Geschlecht: Geschlecht:weiblich
Anmeldungsdatum: 25.04.2012
Beiträge: 3501

BeitragVerfasst am: 22.02.2014, 15:11    Titel: Antworten mit Zitat

Liebe Chaota,

wir haben ja im letzten Jahr das Haus von einer Verwandten geräumt. Da ging es mir auch so, dass ich einerseits gedacht habe, dass kann man doch nicht wegwerfen, andererseits ich es aber auch nicht selbst haben wollte.

Du stehst hier natürlich emotional viel näher dran.

Vielleicht gelingt es Dir einfach objektiv die Dinge zu betrachten. Was hätten Deine Eltern gewollt? Das Du sie in der Erinnerung behälst mit ein paar Kleinigkeiten, die so typisch für sie waren oder dass Du Deinen Lebensraum zustellst mit Sachen die sie nie wieder brauchen werden?

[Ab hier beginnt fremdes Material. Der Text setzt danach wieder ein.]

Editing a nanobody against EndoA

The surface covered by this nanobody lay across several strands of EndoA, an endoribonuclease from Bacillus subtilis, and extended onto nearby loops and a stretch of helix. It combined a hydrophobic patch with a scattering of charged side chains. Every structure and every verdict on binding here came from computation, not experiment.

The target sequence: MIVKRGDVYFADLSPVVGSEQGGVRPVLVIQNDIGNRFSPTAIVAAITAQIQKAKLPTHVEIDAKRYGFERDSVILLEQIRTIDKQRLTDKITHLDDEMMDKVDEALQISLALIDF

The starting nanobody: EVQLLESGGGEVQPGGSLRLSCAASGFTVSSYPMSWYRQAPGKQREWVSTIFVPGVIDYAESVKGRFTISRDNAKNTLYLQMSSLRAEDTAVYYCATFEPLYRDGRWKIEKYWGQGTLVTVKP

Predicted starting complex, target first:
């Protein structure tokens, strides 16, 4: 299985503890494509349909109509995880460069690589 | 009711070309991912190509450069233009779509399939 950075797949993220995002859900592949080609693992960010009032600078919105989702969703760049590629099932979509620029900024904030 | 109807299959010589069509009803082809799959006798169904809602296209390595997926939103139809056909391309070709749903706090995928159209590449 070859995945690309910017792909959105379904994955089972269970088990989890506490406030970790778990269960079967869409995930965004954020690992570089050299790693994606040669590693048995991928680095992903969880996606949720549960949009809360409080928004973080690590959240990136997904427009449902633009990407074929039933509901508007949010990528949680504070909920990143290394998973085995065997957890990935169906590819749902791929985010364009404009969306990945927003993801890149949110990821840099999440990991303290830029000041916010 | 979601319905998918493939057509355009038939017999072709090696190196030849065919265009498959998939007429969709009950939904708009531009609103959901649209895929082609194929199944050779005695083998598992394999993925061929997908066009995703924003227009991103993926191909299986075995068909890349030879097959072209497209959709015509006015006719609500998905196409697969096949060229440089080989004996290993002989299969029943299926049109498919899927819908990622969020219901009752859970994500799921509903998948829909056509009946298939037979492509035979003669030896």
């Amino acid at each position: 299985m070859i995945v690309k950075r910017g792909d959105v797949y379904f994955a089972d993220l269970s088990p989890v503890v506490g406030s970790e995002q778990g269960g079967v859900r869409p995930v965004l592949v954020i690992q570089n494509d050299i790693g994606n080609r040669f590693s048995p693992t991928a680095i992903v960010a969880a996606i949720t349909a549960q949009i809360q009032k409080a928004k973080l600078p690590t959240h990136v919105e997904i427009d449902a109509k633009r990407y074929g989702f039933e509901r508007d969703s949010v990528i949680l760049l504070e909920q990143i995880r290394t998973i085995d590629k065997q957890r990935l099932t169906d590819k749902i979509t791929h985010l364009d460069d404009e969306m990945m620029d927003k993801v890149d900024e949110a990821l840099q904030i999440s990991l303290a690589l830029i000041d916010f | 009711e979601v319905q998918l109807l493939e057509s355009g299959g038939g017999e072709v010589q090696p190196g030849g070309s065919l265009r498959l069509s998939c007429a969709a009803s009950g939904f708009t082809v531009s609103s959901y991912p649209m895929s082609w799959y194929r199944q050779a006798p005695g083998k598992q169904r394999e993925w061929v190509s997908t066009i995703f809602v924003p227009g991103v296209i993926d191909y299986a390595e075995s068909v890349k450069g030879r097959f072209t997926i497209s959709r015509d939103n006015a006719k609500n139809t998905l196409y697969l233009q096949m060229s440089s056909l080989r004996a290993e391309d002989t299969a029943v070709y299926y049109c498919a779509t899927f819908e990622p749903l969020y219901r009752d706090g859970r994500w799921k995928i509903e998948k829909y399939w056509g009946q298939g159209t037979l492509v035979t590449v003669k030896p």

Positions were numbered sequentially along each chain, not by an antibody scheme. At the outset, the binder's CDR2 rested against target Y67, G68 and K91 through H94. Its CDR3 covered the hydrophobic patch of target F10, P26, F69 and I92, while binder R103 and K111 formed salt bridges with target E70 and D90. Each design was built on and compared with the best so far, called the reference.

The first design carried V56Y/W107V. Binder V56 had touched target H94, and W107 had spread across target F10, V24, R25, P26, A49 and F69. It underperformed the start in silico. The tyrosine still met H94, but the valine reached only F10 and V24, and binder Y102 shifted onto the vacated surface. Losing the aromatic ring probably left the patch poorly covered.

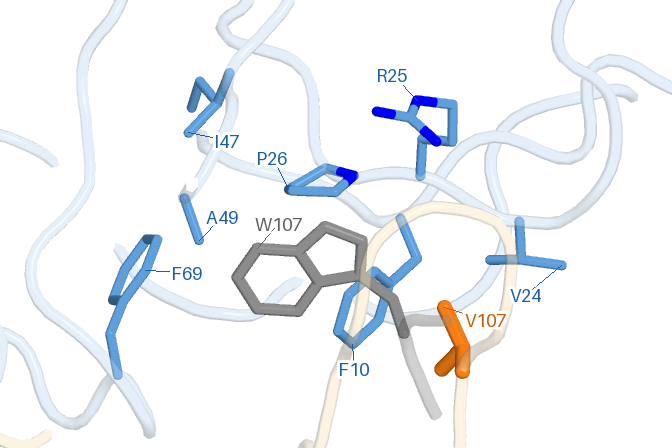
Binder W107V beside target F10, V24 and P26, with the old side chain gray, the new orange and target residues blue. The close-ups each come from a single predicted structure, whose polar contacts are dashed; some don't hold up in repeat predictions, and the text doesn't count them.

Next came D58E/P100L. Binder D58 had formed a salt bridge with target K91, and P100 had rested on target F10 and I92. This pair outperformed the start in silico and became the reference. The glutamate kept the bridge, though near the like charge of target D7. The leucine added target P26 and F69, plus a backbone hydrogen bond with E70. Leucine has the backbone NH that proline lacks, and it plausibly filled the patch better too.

Einen schönen großen Kleiderschrank kannst Du sicher verkaufen. Einmal auf einem Flohmarkt Geschirr und ähnliches verkaufen geht auch ganz gut. Oder Du organisierst einen Hausflohmarkt. Ich habe frecherweise über das Internet schon einiges verkauft gehabt und die Käufer dann alle zum abholen am Verkaufswochenende bestellt - glaub mir, da ist keiner nur mit dem gekauften gegangen! Sehr glücklich

Wenn es Dir hilft, kannst Du mir auch Fotos schicken von Sachen die Du vielleicht verkaufen möchtest und ich sage Dir ob sich das lohnen könnte.

Ansonsten kann man bei uns zumindest beim Diakonie Laden anfragen, die holen Sachspenden auch ab, wenn es größere Mengen sind.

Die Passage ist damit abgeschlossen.